Problem to work on — Give the number of lines below that hold "both", and only that.

___

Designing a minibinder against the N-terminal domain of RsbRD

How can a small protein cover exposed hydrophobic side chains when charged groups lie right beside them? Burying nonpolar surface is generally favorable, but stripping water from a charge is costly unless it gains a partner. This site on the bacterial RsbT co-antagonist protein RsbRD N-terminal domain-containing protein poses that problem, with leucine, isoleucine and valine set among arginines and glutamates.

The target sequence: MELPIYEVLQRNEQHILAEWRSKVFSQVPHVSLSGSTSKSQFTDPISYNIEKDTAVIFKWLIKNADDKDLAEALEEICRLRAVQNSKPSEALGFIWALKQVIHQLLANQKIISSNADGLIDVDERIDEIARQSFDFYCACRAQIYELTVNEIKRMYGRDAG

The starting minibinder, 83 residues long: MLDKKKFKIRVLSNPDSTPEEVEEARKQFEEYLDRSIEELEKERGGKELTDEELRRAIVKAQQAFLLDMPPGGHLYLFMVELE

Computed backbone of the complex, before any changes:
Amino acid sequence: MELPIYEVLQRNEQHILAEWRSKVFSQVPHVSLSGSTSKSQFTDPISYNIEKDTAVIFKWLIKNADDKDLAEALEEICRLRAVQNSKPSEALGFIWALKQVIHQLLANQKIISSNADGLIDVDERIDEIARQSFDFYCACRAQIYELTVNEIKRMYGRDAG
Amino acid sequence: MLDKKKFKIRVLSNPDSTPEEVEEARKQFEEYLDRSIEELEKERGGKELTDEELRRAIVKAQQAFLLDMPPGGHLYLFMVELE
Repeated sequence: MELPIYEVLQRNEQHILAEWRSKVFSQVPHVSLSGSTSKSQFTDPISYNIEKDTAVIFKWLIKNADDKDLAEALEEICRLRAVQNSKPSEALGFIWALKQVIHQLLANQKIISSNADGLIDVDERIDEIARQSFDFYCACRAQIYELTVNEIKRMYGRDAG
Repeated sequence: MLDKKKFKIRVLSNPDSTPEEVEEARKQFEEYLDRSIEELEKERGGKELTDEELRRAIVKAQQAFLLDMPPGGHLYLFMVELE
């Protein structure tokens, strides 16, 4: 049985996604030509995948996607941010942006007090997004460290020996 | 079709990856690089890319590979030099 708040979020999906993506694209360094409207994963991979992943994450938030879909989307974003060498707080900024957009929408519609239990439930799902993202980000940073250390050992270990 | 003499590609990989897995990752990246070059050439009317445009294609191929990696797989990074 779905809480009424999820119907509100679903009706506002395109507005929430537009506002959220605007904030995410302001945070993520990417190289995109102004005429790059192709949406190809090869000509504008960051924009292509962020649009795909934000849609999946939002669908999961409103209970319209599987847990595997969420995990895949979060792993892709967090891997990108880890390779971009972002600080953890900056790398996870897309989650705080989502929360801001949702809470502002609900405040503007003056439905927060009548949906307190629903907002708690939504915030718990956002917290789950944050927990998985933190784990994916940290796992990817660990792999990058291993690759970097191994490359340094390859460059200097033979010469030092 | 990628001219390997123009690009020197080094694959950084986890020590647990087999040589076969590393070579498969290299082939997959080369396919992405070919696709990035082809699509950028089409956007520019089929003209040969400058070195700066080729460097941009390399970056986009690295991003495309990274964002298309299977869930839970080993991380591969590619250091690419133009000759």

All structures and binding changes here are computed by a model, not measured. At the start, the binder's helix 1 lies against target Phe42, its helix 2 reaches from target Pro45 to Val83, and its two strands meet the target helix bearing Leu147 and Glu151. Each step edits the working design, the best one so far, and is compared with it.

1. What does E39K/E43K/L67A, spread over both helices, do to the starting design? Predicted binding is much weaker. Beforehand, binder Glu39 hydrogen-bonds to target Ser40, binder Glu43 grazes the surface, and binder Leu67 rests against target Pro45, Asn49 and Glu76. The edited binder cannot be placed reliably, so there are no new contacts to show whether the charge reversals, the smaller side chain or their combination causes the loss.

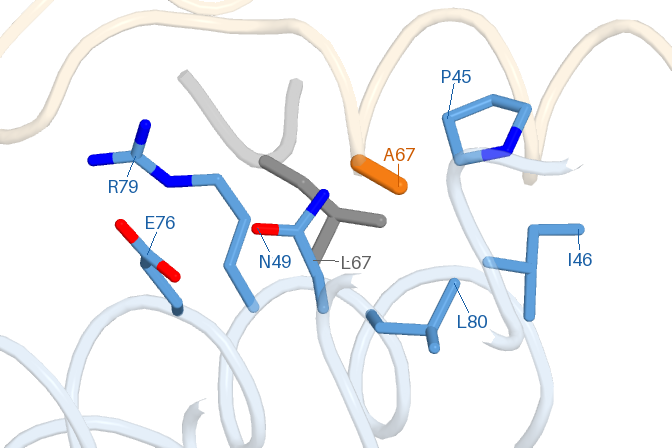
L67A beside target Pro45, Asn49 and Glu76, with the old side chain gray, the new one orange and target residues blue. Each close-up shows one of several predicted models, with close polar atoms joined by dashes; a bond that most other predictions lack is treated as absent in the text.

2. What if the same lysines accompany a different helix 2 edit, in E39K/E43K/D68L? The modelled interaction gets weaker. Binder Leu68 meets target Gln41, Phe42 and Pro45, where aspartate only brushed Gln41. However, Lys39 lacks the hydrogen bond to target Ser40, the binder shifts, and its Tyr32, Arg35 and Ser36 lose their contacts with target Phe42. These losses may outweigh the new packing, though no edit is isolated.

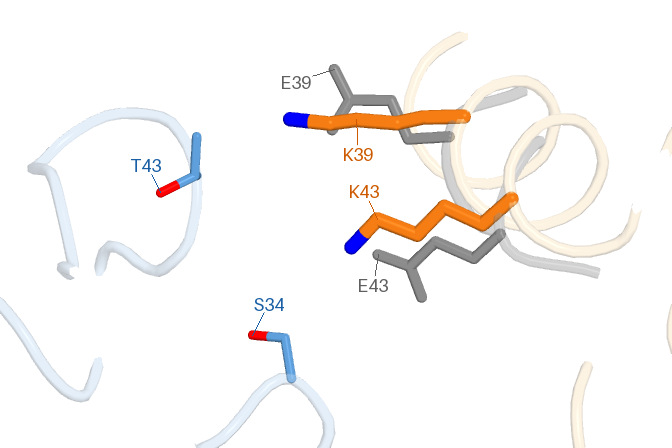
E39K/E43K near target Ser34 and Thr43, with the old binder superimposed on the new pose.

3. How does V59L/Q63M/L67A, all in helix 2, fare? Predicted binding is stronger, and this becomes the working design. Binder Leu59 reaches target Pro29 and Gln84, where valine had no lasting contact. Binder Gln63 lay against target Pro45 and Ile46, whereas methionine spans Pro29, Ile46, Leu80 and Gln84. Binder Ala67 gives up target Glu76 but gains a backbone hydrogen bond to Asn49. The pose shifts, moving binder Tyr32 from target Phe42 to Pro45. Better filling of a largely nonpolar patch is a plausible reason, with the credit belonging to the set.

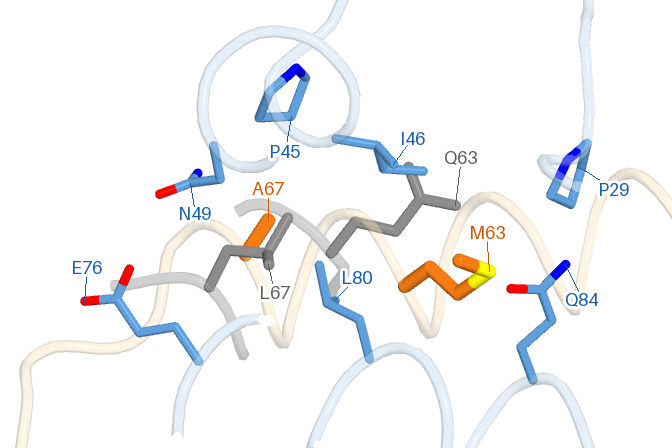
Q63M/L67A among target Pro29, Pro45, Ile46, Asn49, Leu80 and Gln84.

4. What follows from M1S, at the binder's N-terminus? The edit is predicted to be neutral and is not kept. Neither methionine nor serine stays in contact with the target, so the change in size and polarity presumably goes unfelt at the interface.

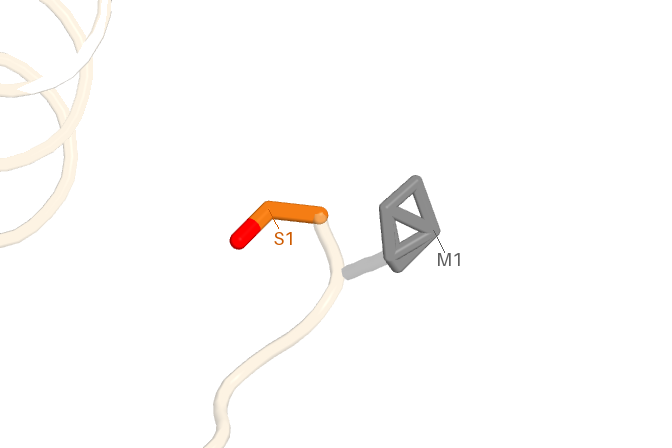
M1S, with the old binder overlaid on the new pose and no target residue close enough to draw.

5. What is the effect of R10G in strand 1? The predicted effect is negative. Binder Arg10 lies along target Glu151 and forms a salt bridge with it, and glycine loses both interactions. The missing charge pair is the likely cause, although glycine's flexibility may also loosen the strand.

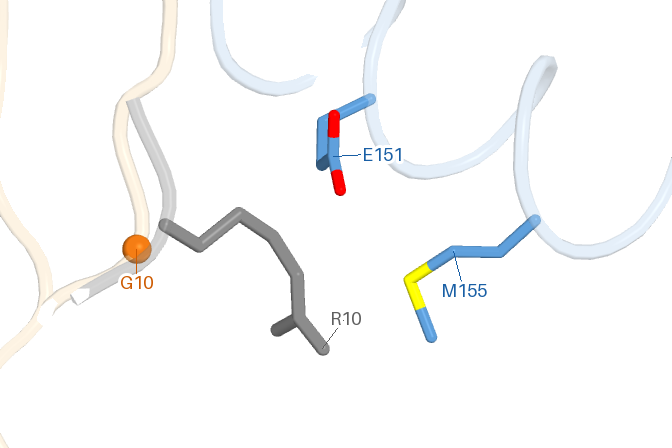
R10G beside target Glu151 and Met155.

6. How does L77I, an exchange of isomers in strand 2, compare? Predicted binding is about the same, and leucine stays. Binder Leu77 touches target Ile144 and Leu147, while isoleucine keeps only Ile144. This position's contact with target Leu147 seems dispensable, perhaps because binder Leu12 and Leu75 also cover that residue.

___

Exercise solution — 2